Here is the result/accuracy:
{'wealth 1': 0.7994585633277893,
'wealth 2': 0.7504165172576904,
'wealth 3': 0.8034152388572693,
'wealth 4': 0.911078691482544,
'wealth 5': 0.9662640690803528}
Final words about binary models:
Overall, the accuracy stays relatively similar no matter what setting tweaks I made.
The aggregation did make the accuracy values slightly better but not much. Also, the set of models where
I first added “sigmoid” outperformed the aggregated set of models by a bit – difference only visible at the thousandth place forward.
An observation: looking at confusion matrices, there are more correctly labeled ‘0’s than ‘1’s because every time running the binary model, only one class is assigned ‘1’ while all four other classes are assigned ‘0’s making the data sample size of ‘0’s much larger than ‘1’
Here is link to see all confusion matrices of below models: confusion matrices of categorical target
For this second component of the project, I also first run a model with all missing values removed for all features except for ‘age’ and ‘education’. This first model has the same feature column setting as combo 3 of the first sets of models of binary models:
- numeric: size
- bucketized: age
- categorical: potable, toilet, electric, car, cook, gender, education
- embedding: location
Also, this time I did not do “activation = ‘sigmoid’ “ but rather “activation = ‘softmax’ when building the model. The accuracy/result is:
{'wealth as categorical target': 0.6370062232017517}
Then, the second model has missing values of “age” and “education” removed in addition to the other missing values removed already in the previous model. The feature column settings have changed to:
- numeric: size, age
- bucketized: age
- categorical: location, potable, toilet, electric, car, cook, gender, education Accuracy/result is
{'wealth as categorical target': 0.6304664611816406}
For the third model, I did aggregate features the same way as in first component of project binary models, with “potable” and “toilet”.

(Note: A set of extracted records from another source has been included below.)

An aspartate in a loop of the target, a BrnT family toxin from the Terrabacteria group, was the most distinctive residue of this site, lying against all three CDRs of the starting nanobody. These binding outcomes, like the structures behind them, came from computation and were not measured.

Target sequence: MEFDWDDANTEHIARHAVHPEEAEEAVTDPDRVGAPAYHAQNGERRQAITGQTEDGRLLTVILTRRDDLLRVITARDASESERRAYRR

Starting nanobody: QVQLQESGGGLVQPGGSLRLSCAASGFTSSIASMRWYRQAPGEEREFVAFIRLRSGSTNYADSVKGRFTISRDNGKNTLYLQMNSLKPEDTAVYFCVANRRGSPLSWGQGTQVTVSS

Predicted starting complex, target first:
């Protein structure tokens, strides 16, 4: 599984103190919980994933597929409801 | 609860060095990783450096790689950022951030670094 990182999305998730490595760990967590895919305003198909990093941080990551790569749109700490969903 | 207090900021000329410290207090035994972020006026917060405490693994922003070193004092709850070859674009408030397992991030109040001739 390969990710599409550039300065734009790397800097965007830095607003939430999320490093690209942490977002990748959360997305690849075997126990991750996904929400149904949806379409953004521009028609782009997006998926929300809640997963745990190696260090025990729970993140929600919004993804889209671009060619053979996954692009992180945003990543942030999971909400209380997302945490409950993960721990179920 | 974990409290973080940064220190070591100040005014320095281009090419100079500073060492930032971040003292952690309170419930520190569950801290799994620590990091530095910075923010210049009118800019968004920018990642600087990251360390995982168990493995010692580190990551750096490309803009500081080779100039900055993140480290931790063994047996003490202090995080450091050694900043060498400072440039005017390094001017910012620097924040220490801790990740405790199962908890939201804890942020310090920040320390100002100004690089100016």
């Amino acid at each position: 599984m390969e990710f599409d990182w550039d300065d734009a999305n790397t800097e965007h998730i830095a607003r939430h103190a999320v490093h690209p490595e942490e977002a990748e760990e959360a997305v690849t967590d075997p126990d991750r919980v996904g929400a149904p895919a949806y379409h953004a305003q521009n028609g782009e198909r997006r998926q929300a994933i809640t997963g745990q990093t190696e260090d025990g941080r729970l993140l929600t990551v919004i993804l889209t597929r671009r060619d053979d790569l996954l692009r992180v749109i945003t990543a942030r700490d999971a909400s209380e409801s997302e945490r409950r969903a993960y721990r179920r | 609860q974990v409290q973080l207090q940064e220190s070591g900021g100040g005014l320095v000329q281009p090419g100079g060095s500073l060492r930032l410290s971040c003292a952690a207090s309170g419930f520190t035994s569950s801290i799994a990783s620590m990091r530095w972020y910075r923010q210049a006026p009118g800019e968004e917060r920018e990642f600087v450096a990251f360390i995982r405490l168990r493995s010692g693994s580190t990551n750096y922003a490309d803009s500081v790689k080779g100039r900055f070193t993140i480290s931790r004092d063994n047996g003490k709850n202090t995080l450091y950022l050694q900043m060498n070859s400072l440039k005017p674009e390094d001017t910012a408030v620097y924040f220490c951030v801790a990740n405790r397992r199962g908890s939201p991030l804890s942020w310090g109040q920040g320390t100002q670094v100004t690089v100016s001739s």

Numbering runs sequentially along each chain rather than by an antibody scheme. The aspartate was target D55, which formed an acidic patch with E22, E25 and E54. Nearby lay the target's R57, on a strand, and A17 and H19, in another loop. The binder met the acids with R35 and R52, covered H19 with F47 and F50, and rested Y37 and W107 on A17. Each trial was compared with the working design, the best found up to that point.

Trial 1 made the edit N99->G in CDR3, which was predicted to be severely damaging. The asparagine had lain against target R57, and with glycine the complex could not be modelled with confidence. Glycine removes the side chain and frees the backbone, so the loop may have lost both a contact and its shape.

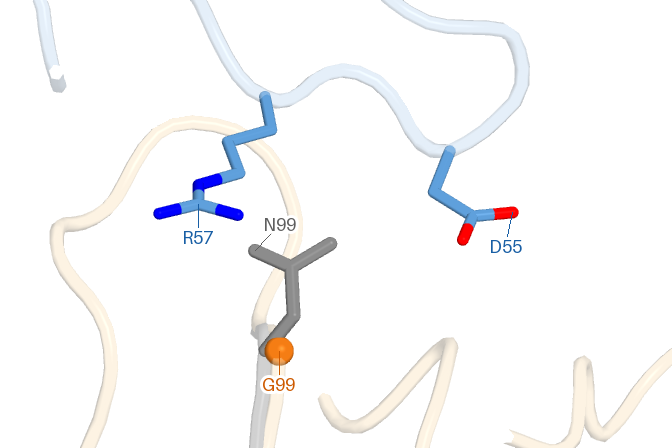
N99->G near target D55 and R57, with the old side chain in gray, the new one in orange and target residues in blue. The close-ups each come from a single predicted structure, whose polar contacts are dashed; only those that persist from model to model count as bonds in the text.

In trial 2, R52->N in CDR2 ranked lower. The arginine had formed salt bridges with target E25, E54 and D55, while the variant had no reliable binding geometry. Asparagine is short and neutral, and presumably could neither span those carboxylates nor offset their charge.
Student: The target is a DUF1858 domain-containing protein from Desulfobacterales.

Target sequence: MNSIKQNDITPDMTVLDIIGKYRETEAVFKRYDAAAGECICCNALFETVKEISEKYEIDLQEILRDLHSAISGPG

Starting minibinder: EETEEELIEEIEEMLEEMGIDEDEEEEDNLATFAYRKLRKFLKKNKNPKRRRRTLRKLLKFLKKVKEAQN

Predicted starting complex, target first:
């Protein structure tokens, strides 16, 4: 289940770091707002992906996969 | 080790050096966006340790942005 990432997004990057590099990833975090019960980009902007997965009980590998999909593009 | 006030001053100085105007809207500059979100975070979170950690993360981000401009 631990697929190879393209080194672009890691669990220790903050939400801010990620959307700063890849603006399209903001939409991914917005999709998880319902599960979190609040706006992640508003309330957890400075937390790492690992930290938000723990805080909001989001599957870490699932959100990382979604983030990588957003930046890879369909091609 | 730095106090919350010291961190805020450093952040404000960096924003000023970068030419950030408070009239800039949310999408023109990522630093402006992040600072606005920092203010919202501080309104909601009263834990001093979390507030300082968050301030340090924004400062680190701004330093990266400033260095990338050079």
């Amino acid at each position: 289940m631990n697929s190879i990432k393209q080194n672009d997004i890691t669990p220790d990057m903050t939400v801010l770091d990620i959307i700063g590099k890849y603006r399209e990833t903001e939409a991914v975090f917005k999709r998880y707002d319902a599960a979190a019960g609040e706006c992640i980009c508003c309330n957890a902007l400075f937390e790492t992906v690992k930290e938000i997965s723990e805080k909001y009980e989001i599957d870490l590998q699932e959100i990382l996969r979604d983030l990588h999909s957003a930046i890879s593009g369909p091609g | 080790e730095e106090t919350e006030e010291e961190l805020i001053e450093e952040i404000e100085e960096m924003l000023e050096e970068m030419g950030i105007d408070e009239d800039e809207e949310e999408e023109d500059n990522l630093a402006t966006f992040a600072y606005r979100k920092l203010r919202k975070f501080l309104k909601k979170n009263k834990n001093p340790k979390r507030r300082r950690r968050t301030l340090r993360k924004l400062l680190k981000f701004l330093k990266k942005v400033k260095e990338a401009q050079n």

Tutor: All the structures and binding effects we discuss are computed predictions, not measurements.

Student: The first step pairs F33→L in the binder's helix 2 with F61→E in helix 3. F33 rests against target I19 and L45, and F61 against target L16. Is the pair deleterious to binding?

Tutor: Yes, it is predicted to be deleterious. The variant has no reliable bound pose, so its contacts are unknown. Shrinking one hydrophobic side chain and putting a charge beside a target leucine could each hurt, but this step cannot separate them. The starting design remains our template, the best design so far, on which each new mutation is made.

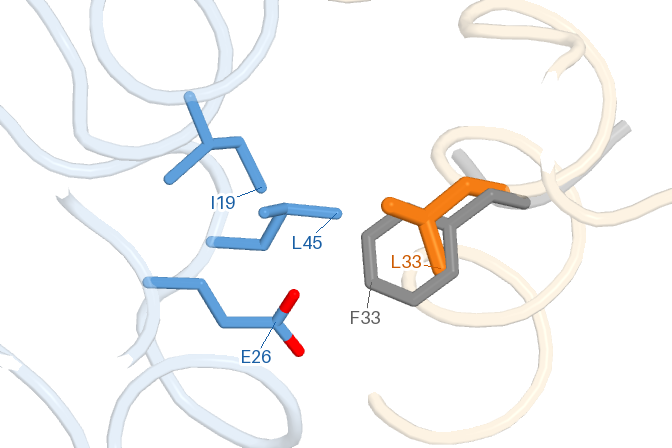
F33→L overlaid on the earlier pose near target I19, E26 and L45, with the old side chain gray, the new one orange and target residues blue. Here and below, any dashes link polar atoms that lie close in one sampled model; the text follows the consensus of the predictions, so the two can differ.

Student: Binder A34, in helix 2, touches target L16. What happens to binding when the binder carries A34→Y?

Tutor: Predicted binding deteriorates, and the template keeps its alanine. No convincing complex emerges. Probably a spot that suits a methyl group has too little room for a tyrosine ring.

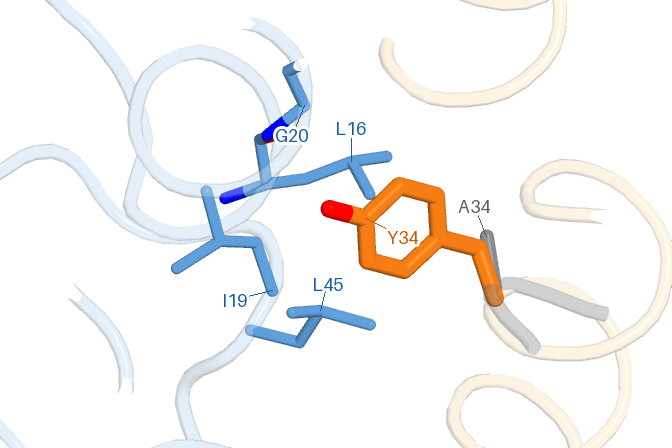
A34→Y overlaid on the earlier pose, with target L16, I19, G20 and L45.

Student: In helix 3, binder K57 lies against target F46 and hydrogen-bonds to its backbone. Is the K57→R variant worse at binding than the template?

for the fourth model, I attempted to improve the model by eliminating aggregation of features and added “embedding feature column” for ‘location’. This one is slightly different from the first categorical target model because the first model did not include “age” as numeric feature column while only for “bucketized”. This fourth model includes “age” for both feature columns.
- numeric: size
- bucketized: age
- categorical: potable, toilet, electric, car, cook, gender, education
- embedding: location
Here is the accuracy/result:
{'wealth as categorical target': 0.6215118765830994}
I failed to improve the categorical target model. In fact, every time I made an attempt, whether it’s aggregation of features or adding embedding feature column, the accuracy decreases further. The first model without aggregation and even w/o removing missing values for two features came out to have highest accuracy. The second most accurate model is the model where I first tried to remove the missing values for the two features. Also, even the most accurate model of categorical target has a much lower accuracy compared to even the least accurate binary models. However, do note that there are many more features to train and account for in the categorical model compared to only two features in binary models making the former more difficult.